(Exercise inputs):
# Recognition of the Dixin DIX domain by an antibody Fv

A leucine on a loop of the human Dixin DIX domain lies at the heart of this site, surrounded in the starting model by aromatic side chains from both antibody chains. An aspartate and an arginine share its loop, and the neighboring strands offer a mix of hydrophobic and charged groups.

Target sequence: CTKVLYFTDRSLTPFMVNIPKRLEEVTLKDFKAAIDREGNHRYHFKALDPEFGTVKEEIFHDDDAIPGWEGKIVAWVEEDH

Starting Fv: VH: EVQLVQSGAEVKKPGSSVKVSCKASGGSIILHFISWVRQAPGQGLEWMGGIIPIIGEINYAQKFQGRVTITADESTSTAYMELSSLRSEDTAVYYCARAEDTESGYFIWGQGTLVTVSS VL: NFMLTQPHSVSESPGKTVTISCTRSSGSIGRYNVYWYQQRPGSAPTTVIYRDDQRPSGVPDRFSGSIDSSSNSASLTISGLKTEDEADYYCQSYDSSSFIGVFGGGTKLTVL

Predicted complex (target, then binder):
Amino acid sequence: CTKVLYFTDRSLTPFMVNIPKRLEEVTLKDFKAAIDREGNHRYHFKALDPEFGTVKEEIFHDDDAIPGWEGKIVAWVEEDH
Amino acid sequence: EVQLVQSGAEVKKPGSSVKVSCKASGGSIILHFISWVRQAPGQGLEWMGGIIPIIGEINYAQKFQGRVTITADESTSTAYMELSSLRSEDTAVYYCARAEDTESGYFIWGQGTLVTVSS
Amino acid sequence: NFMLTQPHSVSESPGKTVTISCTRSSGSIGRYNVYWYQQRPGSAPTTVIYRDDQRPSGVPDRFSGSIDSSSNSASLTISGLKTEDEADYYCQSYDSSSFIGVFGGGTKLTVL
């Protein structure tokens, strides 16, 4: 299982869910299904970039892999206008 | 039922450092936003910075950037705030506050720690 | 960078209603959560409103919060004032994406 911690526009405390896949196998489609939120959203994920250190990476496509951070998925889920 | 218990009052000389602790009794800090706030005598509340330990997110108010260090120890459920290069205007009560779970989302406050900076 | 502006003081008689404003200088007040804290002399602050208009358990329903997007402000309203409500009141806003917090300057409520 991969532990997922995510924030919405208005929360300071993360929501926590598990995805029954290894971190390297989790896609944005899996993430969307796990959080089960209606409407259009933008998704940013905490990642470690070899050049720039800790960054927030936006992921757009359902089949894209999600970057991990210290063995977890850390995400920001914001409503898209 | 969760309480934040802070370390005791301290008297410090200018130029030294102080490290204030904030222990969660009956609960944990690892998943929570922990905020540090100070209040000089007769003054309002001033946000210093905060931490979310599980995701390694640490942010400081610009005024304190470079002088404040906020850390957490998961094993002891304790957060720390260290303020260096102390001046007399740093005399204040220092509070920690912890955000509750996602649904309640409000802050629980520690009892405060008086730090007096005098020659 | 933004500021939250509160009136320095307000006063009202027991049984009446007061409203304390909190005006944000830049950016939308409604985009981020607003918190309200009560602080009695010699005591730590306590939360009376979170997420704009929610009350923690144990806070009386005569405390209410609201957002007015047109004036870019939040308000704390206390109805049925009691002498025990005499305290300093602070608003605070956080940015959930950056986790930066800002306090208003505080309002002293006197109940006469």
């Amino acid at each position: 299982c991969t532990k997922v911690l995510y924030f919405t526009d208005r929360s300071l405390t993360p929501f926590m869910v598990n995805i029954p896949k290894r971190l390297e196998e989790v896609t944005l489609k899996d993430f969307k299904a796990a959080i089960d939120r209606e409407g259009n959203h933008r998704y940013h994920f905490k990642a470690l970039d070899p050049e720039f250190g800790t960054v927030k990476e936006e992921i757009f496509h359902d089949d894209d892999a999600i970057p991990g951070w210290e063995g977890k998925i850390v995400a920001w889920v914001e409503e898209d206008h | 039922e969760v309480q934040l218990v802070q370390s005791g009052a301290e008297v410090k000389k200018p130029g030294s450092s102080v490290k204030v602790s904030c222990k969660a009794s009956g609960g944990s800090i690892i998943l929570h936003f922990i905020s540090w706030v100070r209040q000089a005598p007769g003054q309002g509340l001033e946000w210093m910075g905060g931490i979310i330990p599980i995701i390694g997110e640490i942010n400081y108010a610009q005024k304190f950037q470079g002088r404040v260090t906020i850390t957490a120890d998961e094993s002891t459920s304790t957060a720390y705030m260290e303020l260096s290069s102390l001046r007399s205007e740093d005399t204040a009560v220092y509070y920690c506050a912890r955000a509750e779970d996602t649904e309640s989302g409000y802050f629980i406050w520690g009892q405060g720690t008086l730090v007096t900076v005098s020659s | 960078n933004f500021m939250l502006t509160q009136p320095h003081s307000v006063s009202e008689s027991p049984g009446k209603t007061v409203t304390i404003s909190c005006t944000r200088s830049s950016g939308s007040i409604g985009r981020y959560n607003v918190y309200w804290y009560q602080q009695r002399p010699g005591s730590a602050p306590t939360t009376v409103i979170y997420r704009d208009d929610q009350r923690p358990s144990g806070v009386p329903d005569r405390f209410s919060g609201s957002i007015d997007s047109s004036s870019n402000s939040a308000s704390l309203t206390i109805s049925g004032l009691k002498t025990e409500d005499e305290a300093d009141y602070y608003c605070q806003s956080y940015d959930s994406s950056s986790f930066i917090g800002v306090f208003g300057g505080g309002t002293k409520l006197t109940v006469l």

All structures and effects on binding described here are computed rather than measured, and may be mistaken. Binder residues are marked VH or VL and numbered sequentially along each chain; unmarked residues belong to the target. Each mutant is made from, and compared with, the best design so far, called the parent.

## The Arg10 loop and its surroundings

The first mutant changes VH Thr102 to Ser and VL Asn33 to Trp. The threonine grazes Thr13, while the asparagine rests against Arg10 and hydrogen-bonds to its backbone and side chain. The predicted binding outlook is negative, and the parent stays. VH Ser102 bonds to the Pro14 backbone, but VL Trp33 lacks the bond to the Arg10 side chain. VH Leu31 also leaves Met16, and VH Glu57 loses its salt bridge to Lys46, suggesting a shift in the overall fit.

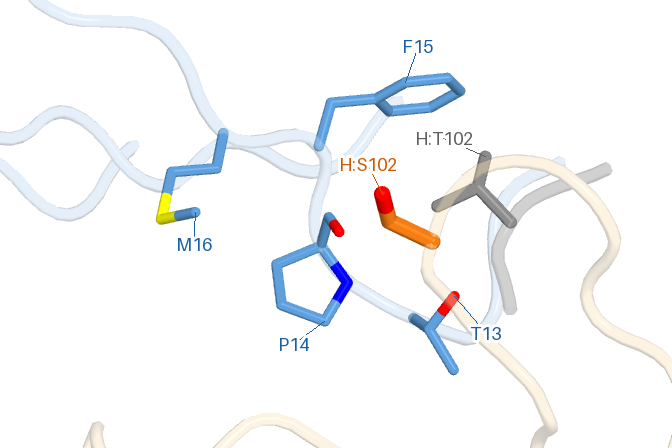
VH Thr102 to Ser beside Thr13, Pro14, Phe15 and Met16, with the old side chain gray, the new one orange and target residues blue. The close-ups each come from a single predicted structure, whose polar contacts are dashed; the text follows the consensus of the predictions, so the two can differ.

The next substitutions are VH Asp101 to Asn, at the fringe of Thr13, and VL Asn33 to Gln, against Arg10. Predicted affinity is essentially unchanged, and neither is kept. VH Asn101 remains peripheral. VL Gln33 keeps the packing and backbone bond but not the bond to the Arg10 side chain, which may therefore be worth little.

(About this exercise):
Without the pictures, repeat the listing above exactly.

(Response below):
# Recognition of the Dixin DIX domain by an antibody Fv

A leucine on a loop of the human Dixin DIX domain lies at the heart of this site, surrounded in the starting model by aromatic side chains from both antibody chains. An aspartate and an arginine share its loop, and the neighboring strands offer a mix of hydrophobic and charged groups.

Target sequence: CTKVLYFTDRSLTPFMVNIPKRLEEVTLKDFKAAIDREGNHRYHFKALDPEFGTVKEEIFHDDDAIPGWEGKIVAWVEEDH

Starting Fv: VH: EVQLVQSGAEVKKPGSSVKVSCKASGGSIILHFISWVRQAPGQGLEWMGGIIPIIGEINYAQKFQGRVTITADESTSTAYMELSSLRSEDTAVYYCARAEDTESGYFIWGQGTLVTVSS VL: NFMLTQPHSVSESPGKTVTISCTRSSGSIGRYNVYWYQQRPGSAPTTVIYRDDQRPSGVPDRFSGSIDSSSNSASLTISGLKTEDEADYYCQSYDSSSFIGVFGGGTKLTVL

Predicted complex (target, then binder):
Amino acid sequence: CTKVLYFTDRSLTPFMVNIPKRLEEVTLKDFKAAIDREGNHRYHFKALDPEFGTVKEEIFHDDDAIPGWEGKIVAWVEEDH
Amino acid sequence: EVQLVQSGAEVKKPGSSVKVSCKASGGSIILHFISWVRQAPGQGLEWMGGIIPIIGEINYAQKFQGRVTITADESTSTAYMELSSLRSEDTAVYYCARAEDTESGYFIWGQGTLVTVSS
Amino acid sequence: NFMLTQPHSVSESPGKTVTISCTRSSGSIGRYNVYWYQQRPGSAPTTVIYRDDQRPSGVPDRFSGSIDSSSNSASLTISGLKTEDEADYYCQSYDSSSFIGVFGGGTKLTVL
């Protein structure tokens, strides 16, 4: 299982869910299904970039892999206008 | 039922450092936003910075950037705030506050720690 | 960078209603959560409103919060004032994406 911690526009405390896949196998489609939120959203994920250190990476496509951070998925889920 | 218990009052000389602790009794800090706030005598509340330990997110108010260090120890459920290069205007009560779970989302406050900076 | 502006003081008689404003200088007040804290002399602050208009358990329903997007402000309203409500009141806003917090300057409520 991969532990997922995510924030919405208005929360300071993360929501926590598990995805029954290894971190390297989790896609944005899996993430969307796990959080089960209606409407259009933008998704940013905490990642470690070899050049720039800790960054927030936006992921757009359902089949894209999600970057991990210290063995977890850390995400920001914001409503898209 | 969760309480934040802070370390005791301290008297410090200018130029030294102080490290204030904030222990969660009956609960944990690892998943929570922990905020540090100070209040000089007769003054309002001033946000210093905060931490979310599980995701390694640490942010400081610009005024304190470079002088404040906020850390957490998961094993002891304790957060720390260290303020260096102390001046007399740093005399204040220092509070920690912890955000509750996602649904309640409000802050629980520690009892405060008086730090007096005098020659 | 933004500021939250509160009136320095307000006063009202027991049984009446007061409203304390909190005006944000830049950016939308409604985009981020607003918190309200009560602080009695010699005591730590306590939360009376979170997420704009929610009350923690144990806070009386005569405390209410609201957002007015047109004036870019939040308000704390206390109805049925009691002498025990005499305290300093602070608003605070956080940015959930950056986790930066800002306090208003505080309002002293006197109940006469």
């Amino acid at each position: 299982c991969t532990k997922v911690l995510y924030f919405t526009d208005r929360s300071l405390t993360p929501f926590m869910v598990n995805i029954p896949k290894r971190l390297e196998e989790v896609t944005l489609k899996d993430f969307k299904a796990a959080i089960d939120r209606e409407g259009n959203h933008r998704y940013h994920f905490k990642a470690l970039d070899p050049e720039f250190g800790t960054v927030k990476e936006e992921i757009f496509h359902d089949d894209d892999a999600i970057p991990g951070w210290e063995g977890k998925i850390v995400a920001w889920v914001e409503e898209d206008h | 039922e969760v309480q934040l218990v802070q370390s005791g009052a301290e008297v410090k000389k200018p130029g030294s450092s102080v490290k204030v602790s904030c222990k969660a009794s009956g609960g944990s800090i690892i998943l929570h936003f922990i905020s540090w706030v100070r209040q000089a005598p007769g003054q309002g509340l001033e946000w210093m910075g905060g931490i979310i330990p599980i995701i390694g997110e640490i942010n400081y108010a610009q005024k304190f950037q470079g002088r404040v260090t906020i850390t957490a120890d998961e094993s002891t459920s304790t957060a720390y705030m260290e303020l260096s290069s102390l001046r007399s205007e740093d005399t204040a009560v220092y509070y920690c506050a912890r955000a509750e779970d996602t649904e309640s989302g409000y802050f629980i406050w520690g009892q405060g720690t008086l730090v007096t900076v005098s020659s | 960078n933004f500021m939250l502006t509160q009136p320095h003081s307000v006063s009202e008689s027991p049984g009446k209603t007061v409203t304390i404003s909190c005006t944000r200088s830049s950016g939308s007040i409604g985009r981020y959560n607003v918190y309200w804290y009560q602080q009695r002399p010699g005591s730590a602050p306590t939360t009376v409103i979170y997420r704009d208009d929610q009350r923690p358990s144990g806070v009386p329903d005569r405390f209410s919060g609201s957002i007015d997007s047109s004036s870019n402000s939040a308000s704390l309203t206390i109805s049925g004032l009691k002498t025990e409500d005499e305290a300093d009141y602070y608003c605070q806003s956080y940015d959930s994406s950056s986790f930066i917090g800002v306090f208003g300057g505080g309002t002293k409520l006197t109940v006469l």

All structures and effects on binding described here are computed rather than measured, and may be mistaken. Binder residues are marked VH or VL and numbered sequentially along each chain; unmarked residues belong to the target. Each mutant is made from, and compared with, the best design so far, called the parent.

## The Arg10 loop and its surroundings

The first mutant changes VH Thr102 to Ser and VL Asn33 to Trp. The threonine grazes Thr13, while the asparagine rests against Arg10 and hydrogen-bonds to its backbone and side chain. The predicted binding outlook is negative, and the parent stays. VH Ser102 bonds to the Pro14 backbone, but VL Trp33 lacks the bond to the Arg10 side chain. VH Leu31 also leaves Met16, and VH Glu57 loses its salt bridge to Lys46, suggesting a shift in the overall fit.

VH Thr102 to Ser beside Thr13, Pro14, Phe15 and Met16, with the old side chain gray, the new one orange and target residues blue. The close-ups each come from a single predicted structure, whose polar contacts are dashed; the text follows the consensus of the predictions, so the two can differ.

The next substitutions are VH Asp101 to Asn, at the fringe of Thr13, and VL Asn33 to Gln, against Arg10. Predicted affinity is essentially unchanged, and neither is kept. VH Asn101 remains peripheral. VL Gln33 keeps the packing and backbone bond but not the bond to the Arg10 side chain, which may therefore be worth little.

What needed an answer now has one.